Try it:
Transcribe only what runs from the line containing "Analyst: Two binder" through the final line below, exactly, and leave every picture out.

● ● ●

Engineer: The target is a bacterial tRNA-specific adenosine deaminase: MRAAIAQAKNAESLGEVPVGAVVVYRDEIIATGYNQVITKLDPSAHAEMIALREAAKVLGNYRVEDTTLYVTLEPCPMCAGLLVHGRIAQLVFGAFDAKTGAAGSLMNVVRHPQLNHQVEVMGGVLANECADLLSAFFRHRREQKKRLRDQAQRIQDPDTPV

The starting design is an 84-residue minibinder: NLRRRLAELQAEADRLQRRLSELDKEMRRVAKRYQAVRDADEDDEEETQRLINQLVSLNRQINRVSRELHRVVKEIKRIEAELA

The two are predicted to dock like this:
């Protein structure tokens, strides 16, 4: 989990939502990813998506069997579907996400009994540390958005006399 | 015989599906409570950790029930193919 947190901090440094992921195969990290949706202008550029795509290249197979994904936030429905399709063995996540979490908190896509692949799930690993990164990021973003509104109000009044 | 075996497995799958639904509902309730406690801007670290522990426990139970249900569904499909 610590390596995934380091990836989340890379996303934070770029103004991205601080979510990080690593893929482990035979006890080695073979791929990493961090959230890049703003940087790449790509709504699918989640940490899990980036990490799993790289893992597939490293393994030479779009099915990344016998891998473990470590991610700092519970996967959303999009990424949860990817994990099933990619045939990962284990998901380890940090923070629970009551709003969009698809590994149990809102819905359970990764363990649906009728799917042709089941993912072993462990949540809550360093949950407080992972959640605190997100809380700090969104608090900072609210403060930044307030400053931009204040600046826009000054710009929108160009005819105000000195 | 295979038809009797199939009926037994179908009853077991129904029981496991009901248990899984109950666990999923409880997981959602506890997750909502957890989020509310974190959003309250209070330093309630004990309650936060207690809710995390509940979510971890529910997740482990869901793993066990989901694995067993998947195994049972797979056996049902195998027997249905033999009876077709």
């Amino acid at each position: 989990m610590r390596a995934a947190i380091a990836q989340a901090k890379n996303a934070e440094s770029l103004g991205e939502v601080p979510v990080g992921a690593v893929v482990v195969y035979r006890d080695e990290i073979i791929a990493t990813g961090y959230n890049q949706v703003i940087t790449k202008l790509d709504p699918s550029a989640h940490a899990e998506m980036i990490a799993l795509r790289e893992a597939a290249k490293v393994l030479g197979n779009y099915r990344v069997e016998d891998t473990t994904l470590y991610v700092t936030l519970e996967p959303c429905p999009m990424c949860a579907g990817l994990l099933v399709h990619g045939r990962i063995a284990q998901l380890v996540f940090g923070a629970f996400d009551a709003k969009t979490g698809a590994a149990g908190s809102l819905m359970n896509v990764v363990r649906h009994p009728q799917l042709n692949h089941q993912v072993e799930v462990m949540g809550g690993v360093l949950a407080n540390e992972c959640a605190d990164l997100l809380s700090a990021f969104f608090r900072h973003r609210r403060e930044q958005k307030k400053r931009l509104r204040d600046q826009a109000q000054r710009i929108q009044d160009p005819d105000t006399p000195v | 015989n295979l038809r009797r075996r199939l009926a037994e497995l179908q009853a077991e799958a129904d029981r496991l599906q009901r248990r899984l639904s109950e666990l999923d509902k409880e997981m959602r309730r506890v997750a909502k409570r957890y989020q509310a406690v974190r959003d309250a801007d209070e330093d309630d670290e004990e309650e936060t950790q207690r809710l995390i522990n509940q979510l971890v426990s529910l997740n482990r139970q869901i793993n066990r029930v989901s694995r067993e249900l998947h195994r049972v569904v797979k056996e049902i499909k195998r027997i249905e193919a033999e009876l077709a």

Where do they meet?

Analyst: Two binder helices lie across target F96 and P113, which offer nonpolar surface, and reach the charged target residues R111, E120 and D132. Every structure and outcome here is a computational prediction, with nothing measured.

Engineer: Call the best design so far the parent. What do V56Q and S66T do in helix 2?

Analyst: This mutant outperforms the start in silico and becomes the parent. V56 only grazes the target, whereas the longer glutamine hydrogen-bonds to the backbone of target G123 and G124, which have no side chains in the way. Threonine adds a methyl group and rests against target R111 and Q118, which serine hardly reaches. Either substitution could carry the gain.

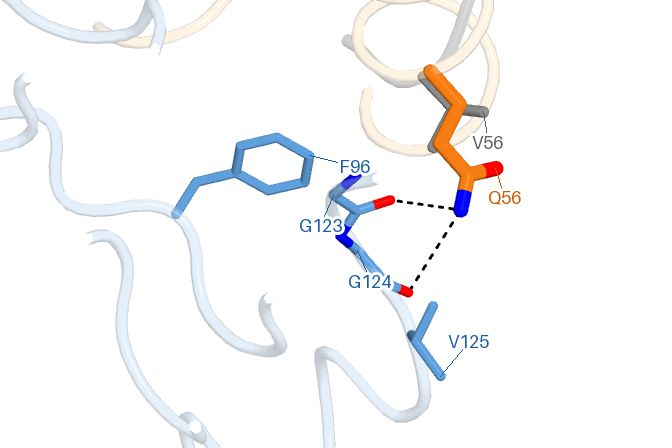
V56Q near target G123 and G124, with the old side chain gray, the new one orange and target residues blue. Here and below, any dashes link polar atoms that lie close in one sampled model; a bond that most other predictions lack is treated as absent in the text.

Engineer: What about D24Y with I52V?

● ● ●

Exercise solution:
Analyst: Two binder helices lie across target F96 and P113, which offer nonpolar surface, and reach the charged target residues R111, E120 and D132. Every structure and outcome here is a computational prediction, with nothing measured.

Engineer: Call the best design so far the parent. What do V56Q and S66T do in helix 2?

Analyst: This mutant outperforms the start in silico and becomes the parent. V56 only grazes the target, whereas the longer glutamine hydrogen-bonds to the backbone of target G123 and G124, which have no side chains in the way. Threonine adds a methyl group and rests against target R111 and Q118, which serine hardly reaches. Either substitution could carry the gain.

V56Q near target G123 and G124, with the old side chain gray, the new one orange and target residues blue. Here and below, any dashes link polar atoms that lie close in one sampled model; a bond that most other predictions lack is treated as absent in the text.

Engineer: What about D24Y with I52V?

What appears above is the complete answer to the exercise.